Source data:
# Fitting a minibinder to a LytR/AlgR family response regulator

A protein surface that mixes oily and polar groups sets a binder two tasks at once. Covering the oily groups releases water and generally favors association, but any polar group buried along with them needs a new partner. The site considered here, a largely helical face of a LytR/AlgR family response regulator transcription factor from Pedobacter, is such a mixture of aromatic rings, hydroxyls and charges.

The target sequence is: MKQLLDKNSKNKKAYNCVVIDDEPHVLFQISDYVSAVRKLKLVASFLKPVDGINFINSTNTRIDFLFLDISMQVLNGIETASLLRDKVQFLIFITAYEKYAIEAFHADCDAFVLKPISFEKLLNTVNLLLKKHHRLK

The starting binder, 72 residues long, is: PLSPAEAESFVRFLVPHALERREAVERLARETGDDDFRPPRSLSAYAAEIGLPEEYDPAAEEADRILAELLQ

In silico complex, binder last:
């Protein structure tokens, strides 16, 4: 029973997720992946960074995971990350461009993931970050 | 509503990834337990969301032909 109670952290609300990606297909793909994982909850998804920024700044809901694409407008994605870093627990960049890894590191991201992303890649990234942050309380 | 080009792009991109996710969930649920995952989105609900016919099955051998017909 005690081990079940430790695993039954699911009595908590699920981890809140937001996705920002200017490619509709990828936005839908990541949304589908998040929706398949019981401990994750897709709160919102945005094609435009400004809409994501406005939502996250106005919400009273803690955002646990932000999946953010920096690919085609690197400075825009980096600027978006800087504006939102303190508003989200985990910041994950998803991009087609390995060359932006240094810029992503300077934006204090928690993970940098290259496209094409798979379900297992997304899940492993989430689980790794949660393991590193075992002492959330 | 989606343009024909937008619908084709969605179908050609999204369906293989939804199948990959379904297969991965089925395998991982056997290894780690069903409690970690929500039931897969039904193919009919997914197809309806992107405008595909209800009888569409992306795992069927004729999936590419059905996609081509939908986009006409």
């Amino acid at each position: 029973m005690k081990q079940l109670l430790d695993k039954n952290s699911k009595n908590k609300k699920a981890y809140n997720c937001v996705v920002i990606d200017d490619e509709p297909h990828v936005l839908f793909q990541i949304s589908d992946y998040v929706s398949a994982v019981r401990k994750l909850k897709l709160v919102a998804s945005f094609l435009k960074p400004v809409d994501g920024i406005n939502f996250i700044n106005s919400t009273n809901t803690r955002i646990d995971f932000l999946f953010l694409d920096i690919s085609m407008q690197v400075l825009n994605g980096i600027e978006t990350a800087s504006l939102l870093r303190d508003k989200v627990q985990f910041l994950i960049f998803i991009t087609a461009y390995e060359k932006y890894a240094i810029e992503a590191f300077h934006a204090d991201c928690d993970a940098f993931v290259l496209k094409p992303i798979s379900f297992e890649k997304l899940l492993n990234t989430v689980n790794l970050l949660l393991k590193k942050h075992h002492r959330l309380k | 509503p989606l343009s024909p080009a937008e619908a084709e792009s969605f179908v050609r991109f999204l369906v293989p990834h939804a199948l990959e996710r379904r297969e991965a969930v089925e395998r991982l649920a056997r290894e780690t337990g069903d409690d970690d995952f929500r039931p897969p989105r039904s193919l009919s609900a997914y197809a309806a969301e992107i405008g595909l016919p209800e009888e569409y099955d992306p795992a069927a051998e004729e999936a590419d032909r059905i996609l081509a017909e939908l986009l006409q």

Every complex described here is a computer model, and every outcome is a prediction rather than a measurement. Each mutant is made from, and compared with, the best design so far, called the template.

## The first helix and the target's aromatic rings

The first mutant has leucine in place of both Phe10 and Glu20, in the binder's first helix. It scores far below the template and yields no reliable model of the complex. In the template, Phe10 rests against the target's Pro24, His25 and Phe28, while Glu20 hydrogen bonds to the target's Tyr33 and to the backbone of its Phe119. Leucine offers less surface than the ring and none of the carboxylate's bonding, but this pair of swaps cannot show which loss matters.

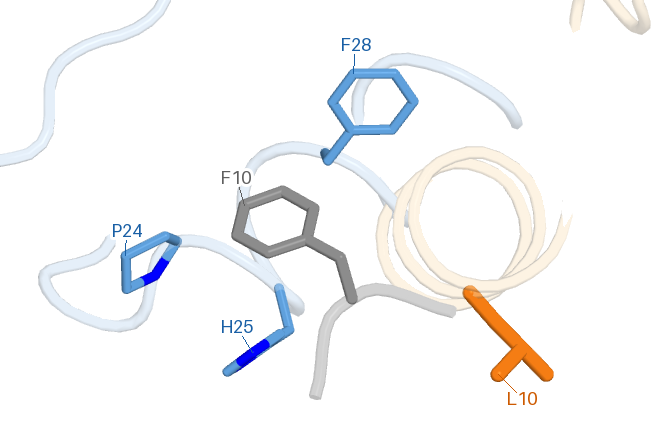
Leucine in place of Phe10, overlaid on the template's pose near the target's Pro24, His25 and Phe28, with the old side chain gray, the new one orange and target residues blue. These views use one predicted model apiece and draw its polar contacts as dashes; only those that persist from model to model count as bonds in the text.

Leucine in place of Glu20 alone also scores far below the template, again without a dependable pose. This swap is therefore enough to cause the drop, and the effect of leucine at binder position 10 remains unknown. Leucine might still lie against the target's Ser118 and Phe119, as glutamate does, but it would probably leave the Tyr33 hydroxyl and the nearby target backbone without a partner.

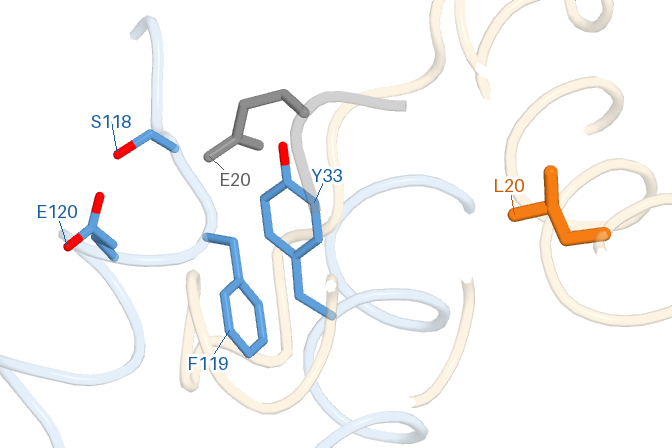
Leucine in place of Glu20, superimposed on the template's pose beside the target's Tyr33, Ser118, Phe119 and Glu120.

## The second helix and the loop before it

[THE TASK]: Write out the lines beginning at the line with "The first mutant" and ending at the last line of the entries. Include no pictures.

[EXERCISE OUTPUT]:
The first mutant has leucine in place of both Phe10 and Glu20, in the binder's first helix. It scores far below the template and yields no reliable model of the complex. In the template, Phe10 rests against the target's Pro24, His25 and Phe28, while Glu20 hydrogen bonds to the target's Tyr33 and to the backbone of its Phe119. Leucine offers less surface than the ring and none of the carboxylate's bonding, but this pair of swaps cannot show which loss matters.

Leucine in place of Phe10, overlaid on the template's pose near the target's Pro24, His25 and Phe28, with the old side chain gray, the new one orange and target residues blue. These views use one predicted model apiece and draw its polar contacts as dashes; only those that persist from model to model count as bonds in the text.

Leucine in place of Glu20 alone also scores far below the template, again without a dependable pose. This swap is therefore enough to cause the drop, and the effect of leucine at binder position 10 remains unknown. Leucine might still lie against the target's Ser118 and Phe119, as glutamate does, but it would probably leave the Tyr33 hydroxyl and the nearby target backbone without a partner.

Leucine in place of Glu20, superimposed on the template's pose beside the target's Tyr33, Ser118, Phe119 and Glu120.

## The second helix and the loop before it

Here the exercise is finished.